▶ _The input_:
◇ ◇ ◇ ◇ ◇
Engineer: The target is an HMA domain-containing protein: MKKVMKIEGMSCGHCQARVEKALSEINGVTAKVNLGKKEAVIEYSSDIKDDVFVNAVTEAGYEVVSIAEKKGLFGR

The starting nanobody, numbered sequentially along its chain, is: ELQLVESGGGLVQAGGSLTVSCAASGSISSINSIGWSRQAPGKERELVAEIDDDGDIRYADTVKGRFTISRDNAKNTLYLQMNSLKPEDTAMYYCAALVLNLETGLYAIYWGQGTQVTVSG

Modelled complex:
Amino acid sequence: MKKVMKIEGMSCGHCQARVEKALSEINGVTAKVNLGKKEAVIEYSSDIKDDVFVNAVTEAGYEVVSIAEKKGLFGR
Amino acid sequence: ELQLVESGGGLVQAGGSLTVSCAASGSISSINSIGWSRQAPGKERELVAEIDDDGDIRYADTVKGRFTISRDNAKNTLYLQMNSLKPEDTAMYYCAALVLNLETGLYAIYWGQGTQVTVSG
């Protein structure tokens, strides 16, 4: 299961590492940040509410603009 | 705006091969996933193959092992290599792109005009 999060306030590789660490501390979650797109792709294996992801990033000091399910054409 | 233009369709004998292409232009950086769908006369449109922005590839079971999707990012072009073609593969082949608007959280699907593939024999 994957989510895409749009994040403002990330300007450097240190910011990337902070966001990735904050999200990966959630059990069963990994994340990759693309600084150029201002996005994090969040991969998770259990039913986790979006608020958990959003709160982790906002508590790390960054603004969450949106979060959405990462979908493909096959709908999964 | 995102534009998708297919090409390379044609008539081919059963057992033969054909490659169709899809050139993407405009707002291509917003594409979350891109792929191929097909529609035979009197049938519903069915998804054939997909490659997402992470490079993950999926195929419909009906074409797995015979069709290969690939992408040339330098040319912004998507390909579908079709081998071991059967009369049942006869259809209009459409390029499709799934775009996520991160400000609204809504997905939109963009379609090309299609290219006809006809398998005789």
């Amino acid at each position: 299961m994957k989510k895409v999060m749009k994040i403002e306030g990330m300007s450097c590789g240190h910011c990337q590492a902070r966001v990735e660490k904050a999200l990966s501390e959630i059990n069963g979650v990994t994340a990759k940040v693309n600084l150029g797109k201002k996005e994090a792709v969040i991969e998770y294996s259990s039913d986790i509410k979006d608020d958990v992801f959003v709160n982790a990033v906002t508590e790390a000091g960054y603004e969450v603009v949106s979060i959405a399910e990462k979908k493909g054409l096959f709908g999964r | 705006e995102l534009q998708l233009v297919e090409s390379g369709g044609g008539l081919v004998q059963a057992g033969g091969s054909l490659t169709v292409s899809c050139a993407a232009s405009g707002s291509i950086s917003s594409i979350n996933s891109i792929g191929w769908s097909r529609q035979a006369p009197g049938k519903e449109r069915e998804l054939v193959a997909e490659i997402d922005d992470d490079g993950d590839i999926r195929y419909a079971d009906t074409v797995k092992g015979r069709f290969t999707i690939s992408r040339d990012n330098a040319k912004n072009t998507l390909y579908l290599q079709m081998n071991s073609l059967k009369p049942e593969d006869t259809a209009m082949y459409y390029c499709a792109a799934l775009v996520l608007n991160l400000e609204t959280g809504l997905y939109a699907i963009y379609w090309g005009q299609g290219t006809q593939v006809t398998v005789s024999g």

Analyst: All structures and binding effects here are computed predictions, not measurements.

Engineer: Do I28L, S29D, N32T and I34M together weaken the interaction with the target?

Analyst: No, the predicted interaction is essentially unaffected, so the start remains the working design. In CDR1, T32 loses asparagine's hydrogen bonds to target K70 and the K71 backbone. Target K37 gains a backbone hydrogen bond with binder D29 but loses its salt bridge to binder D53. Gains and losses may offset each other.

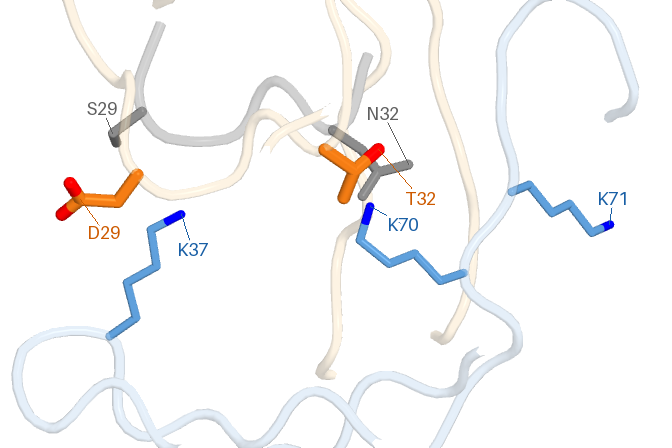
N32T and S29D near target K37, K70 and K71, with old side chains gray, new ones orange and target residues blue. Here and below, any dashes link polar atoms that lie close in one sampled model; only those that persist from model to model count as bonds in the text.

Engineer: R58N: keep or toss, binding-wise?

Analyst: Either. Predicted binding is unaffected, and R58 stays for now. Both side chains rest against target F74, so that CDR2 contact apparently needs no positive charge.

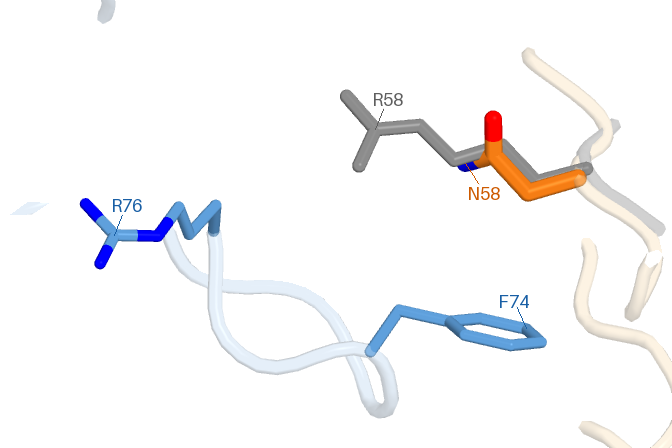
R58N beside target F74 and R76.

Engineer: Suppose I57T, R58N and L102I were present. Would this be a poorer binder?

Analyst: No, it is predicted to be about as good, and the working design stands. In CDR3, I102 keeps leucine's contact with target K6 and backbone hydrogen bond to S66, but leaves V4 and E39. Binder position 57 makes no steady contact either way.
◇ ◇ ◇ ◇ ◇
▶ _What is needed_:
Return the span of lines in the data above that opens at the line with "N32T and S29D" and closes at the line with "Engineer: R58N: keep or toss, binding-wise?", exactly, ends included, nothing else.

▶ _Response to this task_:
N32T and S29D near target K37, K70 and K71, with old side chains gray, new ones orange and target residues blue. Here and below, any dashes link polar atoms that lie close in one sampled model; only those that persist from model to model count as bonds in the text.

Engineer: R58N: keep or toss, binding-wise?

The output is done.